[Opening DATA FOR PROCESSING section]
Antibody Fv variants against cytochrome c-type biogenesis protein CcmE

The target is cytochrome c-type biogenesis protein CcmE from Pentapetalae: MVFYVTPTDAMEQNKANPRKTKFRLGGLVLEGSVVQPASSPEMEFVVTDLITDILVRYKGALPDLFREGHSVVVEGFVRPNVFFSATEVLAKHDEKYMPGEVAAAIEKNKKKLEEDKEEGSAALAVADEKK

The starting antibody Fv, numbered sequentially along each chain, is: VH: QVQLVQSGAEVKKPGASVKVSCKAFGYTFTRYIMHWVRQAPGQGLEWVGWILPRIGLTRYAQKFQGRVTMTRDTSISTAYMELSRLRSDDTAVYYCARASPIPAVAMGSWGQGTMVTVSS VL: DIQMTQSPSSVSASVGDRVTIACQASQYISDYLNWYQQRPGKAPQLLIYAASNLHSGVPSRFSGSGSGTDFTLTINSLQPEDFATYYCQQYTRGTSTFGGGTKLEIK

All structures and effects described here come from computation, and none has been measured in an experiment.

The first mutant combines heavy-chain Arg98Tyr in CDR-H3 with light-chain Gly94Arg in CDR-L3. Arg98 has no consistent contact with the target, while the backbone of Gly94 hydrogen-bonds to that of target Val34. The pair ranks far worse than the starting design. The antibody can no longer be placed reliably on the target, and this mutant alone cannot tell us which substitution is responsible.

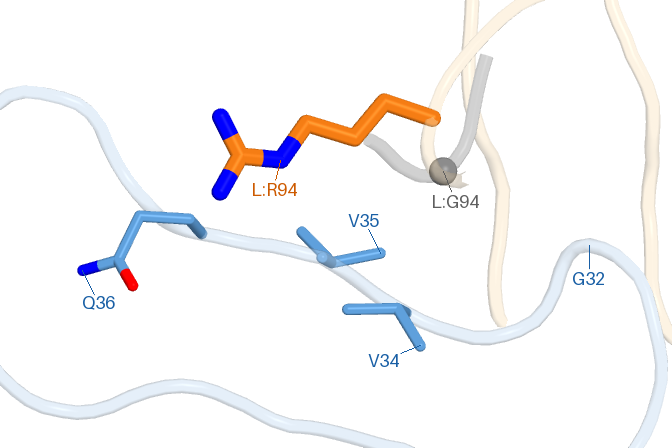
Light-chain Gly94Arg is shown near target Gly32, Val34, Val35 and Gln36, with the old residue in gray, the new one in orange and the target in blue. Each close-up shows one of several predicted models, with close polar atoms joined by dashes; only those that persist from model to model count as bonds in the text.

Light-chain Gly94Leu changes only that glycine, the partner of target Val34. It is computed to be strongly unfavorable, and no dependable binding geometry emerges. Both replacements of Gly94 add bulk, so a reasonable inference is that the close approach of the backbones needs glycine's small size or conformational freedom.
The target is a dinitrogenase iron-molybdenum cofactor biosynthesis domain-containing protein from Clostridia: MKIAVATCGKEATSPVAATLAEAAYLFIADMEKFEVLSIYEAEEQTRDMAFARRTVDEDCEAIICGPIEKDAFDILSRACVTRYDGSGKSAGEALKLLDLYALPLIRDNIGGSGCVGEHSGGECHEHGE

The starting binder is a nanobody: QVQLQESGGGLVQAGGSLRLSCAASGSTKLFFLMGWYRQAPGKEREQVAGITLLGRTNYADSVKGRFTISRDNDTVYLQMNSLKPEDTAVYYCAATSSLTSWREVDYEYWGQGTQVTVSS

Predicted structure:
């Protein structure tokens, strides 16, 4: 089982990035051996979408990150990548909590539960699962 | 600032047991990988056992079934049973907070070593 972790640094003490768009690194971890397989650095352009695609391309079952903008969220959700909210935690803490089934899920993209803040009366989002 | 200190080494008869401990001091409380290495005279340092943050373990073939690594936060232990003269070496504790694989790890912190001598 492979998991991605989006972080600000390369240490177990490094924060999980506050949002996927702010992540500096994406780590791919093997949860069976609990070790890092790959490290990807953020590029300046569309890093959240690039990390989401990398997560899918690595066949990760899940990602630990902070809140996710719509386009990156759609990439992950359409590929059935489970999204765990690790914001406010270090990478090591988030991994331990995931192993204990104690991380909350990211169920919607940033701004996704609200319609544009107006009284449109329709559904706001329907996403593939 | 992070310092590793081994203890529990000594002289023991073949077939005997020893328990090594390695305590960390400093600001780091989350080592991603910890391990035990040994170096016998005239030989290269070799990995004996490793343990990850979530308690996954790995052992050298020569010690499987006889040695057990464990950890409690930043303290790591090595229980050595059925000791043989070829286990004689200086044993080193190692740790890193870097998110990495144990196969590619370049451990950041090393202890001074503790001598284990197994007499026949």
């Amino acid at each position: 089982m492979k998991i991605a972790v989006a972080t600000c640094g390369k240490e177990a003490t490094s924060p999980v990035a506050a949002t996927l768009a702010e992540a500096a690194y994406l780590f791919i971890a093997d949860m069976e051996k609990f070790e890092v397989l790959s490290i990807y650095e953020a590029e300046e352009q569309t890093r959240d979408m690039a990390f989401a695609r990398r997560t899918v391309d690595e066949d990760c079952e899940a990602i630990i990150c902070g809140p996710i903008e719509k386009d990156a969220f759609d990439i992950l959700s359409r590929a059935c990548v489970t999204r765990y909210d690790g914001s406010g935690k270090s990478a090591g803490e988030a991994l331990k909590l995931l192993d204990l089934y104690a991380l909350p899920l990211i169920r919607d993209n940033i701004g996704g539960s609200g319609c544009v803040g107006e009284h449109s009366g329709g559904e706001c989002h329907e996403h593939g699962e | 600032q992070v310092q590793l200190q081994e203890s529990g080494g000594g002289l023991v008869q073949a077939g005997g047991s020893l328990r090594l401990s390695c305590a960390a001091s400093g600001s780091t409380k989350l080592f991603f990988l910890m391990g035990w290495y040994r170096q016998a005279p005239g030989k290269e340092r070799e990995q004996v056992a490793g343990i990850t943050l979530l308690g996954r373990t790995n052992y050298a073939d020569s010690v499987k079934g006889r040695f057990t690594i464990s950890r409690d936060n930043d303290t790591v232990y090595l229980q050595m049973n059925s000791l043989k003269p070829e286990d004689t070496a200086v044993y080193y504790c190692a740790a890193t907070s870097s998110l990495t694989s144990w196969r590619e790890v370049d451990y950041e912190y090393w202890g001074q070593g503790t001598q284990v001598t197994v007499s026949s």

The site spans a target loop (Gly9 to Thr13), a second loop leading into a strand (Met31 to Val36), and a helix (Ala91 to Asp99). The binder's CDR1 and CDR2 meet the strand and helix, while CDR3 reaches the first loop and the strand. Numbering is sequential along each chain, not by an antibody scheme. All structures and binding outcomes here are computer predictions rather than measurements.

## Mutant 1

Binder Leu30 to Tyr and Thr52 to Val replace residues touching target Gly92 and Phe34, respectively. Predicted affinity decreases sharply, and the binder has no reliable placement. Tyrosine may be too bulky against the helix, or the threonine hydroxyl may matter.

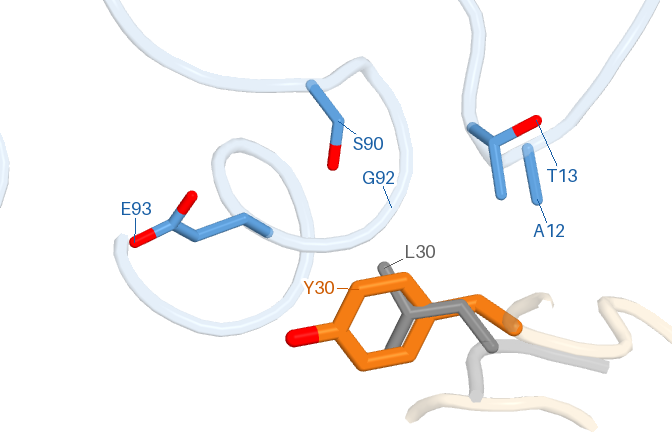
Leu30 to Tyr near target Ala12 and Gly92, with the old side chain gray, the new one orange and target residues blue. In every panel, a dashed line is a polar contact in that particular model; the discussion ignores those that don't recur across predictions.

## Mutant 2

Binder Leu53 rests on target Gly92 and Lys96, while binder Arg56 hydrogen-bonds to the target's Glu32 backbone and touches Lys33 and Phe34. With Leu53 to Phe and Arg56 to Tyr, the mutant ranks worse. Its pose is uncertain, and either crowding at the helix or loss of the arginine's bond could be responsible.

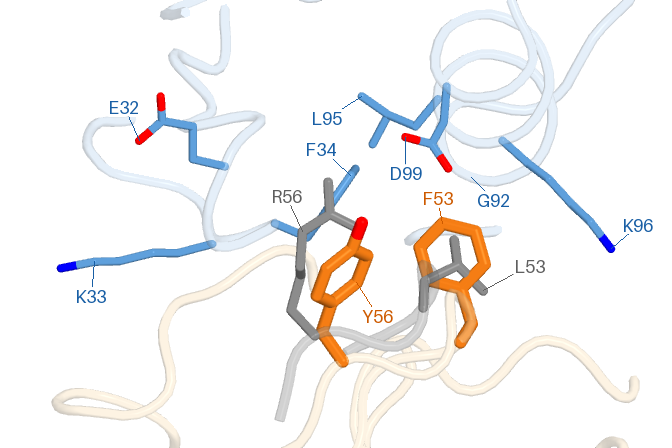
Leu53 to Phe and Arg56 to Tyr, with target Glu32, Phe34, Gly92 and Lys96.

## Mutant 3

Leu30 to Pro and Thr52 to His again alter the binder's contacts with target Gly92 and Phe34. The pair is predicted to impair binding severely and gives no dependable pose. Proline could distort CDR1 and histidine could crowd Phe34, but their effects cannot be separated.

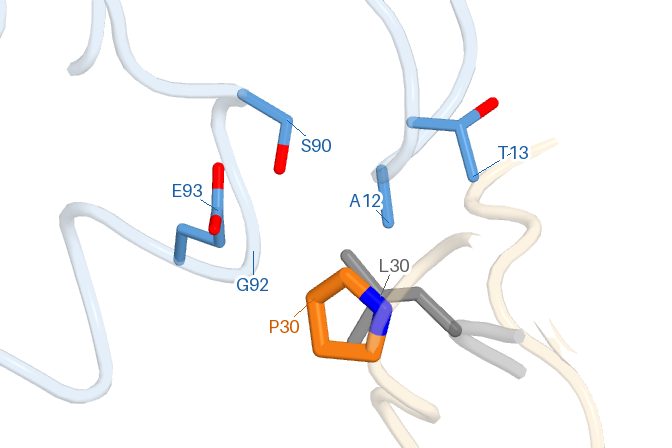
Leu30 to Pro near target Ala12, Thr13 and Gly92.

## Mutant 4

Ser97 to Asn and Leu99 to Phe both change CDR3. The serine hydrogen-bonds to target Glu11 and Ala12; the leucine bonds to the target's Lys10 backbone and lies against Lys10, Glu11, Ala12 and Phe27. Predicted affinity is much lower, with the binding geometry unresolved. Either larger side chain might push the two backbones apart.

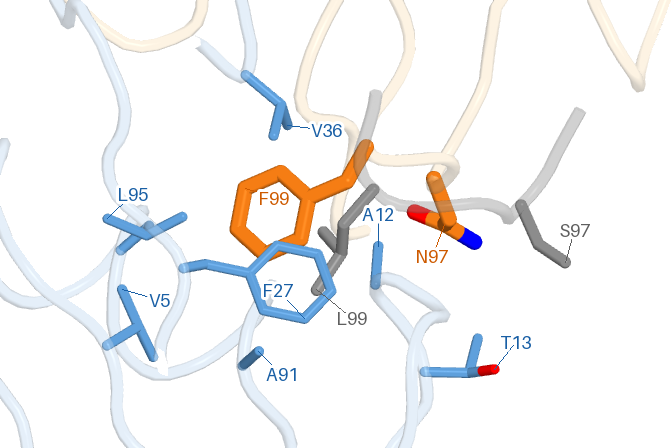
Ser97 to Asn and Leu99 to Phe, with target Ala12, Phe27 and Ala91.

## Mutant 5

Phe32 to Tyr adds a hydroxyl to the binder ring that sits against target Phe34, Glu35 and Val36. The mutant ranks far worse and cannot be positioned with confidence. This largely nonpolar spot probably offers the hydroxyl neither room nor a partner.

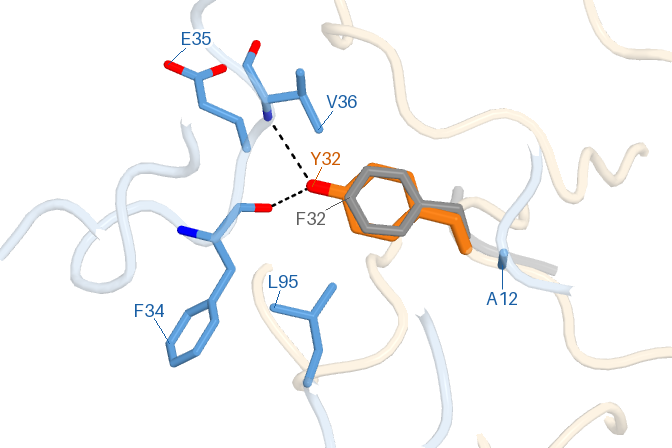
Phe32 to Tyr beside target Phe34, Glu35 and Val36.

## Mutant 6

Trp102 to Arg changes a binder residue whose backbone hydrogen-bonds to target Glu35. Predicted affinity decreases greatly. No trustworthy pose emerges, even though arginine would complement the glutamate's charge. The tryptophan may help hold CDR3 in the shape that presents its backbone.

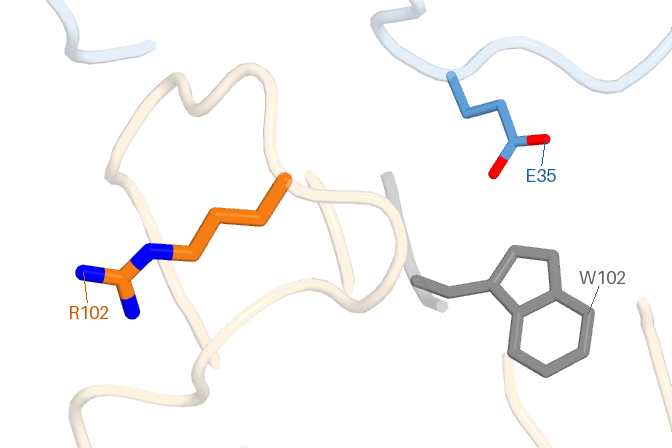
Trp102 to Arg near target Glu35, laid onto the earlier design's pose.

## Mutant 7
[Closing DATA FOR PROCESSING section]
# TASK
Reproduce the listing above from the line that contains "Leu30 to Pro near" through its final line, exactly and with nothing added. Omit the images.

# EXERCISE SOLUTION
Leu30 to Pro near target Ala12, Thr13 and Gly92.

## Mutant 4

Ser97 to Asn and Leu99 to Phe both change CDR3. The serine hydrogen-bonds to target Glu11 and Ala12; the leucine bonds to the target's Lys10 backbone and lies against Lys10, Glu11, Ala12 and Phe27. Predicted affinity is much lower, with the binding geometry unresolved. Either larger side chain might push the two backbones apart.

Ser97 to Asn and Leu99 to Phe, with target Ala12, Phe27 and Ala91.

## Mutant 5

Phe32 to Tyr adds a hydroxyl to the binder ring that sits against target Phe34, Glu35 and Val36. The mutant ranks far worse and cannot be positioned with confidence. This largely nonpolar spot probably offers the hydroxyl neither room nor a partner.

Phe32 to Tyr beside target Phe34, Glu35 and Val36.

## Mutant 6

Trp102 to Arg changes a binder residue whose backbone hydrogen-bonds to target Glu35. Predicted affinity decreases greatly. No trustworthy pose emerges, even though arginine would complement the glutamate's charge. The tryptophan may help hold CDR3 in the shape that presents its backbone.

Trp102 to Arg near target Glu35, laid onto the earlier design's pose.

## Mutant 7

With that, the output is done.